Report every line of the records below that includes the string "greasy".

Items listed in a dataset:
--------------------------------
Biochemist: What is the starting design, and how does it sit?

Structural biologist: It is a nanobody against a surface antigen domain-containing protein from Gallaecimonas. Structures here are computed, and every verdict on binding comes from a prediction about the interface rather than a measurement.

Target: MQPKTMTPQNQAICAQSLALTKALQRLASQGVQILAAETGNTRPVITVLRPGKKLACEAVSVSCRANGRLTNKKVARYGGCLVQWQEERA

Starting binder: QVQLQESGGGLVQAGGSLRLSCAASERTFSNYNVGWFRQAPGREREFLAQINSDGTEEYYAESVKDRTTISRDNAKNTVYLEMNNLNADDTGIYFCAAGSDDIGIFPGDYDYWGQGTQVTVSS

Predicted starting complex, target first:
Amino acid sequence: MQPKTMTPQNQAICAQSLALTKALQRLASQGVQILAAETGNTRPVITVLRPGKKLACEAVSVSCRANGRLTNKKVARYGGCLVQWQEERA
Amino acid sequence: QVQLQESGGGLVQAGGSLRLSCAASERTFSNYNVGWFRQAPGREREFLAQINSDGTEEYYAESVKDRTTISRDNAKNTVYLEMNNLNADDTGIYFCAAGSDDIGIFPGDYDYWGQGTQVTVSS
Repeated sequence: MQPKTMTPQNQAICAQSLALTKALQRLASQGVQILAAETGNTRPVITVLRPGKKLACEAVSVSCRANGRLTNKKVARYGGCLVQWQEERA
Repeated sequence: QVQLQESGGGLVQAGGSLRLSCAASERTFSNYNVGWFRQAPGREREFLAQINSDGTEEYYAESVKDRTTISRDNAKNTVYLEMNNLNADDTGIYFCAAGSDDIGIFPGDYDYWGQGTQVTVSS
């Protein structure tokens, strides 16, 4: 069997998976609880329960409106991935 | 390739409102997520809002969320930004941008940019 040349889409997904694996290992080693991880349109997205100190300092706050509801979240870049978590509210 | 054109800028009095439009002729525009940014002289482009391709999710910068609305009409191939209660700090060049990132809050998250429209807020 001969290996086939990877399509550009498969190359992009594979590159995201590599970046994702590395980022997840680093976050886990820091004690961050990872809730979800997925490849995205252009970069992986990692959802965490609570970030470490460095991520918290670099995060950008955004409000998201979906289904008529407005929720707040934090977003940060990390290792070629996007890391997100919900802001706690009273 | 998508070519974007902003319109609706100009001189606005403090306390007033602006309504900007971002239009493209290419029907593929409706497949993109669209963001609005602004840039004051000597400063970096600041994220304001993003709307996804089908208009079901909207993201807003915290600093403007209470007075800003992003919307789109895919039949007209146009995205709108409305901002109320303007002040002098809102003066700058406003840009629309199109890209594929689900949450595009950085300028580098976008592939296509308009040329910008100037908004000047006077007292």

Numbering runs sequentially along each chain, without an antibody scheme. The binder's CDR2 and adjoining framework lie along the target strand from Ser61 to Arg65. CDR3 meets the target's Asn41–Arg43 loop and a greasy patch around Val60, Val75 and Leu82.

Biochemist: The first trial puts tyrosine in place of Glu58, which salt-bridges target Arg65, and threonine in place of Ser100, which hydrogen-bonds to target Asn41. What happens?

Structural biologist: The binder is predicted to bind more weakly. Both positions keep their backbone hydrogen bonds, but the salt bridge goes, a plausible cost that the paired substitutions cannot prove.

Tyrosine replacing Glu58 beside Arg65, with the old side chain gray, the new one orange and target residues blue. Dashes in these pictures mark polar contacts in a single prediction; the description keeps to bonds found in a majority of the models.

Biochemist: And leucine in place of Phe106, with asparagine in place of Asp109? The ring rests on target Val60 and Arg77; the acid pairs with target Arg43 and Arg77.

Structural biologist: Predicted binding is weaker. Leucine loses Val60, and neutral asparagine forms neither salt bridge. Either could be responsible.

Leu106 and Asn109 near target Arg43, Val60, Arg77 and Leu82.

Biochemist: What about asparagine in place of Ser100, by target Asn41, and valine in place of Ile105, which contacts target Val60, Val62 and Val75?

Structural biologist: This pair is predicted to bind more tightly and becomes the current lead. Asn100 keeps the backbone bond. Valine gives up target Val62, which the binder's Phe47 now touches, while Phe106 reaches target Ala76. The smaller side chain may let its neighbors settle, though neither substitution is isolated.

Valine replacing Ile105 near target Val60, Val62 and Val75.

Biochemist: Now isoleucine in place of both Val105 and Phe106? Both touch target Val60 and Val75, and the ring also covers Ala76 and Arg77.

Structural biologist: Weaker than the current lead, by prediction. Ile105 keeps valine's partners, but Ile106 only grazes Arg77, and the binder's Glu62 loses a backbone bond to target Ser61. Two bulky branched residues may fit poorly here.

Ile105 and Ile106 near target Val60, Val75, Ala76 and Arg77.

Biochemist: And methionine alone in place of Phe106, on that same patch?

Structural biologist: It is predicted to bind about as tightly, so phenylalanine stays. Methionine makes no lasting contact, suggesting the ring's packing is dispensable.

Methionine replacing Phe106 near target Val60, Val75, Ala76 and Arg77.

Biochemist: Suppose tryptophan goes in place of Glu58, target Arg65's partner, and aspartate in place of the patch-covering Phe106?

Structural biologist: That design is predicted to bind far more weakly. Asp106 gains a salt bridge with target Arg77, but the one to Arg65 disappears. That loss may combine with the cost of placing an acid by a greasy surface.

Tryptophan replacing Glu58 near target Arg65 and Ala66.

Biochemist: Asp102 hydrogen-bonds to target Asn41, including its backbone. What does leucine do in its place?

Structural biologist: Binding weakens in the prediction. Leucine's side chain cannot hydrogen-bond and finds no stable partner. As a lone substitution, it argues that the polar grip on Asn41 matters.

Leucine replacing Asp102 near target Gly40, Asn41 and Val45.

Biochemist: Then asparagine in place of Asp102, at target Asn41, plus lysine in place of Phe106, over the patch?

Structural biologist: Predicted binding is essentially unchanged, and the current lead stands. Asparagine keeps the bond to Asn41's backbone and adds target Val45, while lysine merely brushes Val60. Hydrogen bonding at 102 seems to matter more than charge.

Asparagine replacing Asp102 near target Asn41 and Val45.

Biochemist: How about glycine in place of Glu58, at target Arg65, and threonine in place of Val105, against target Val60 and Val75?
--------------------------------
Solution for this problem:
Numbering runs sequentially along each chain, without an antibody scheme. The binder's CDR2 and adjoining framework lie along the target strand from Ser61 to Arg65. CDR3 meets the target's Asn41–Arg43 loop and a greasy patch around Val60, Val75 and Leu82.
Structural biologist: That design is predicted to bind far more weakly. Asp106 gains a salt bridge with target Arg77, but the one to Arg65 disappears. That loss may combine with the cost of placing an acid by a greasy surface.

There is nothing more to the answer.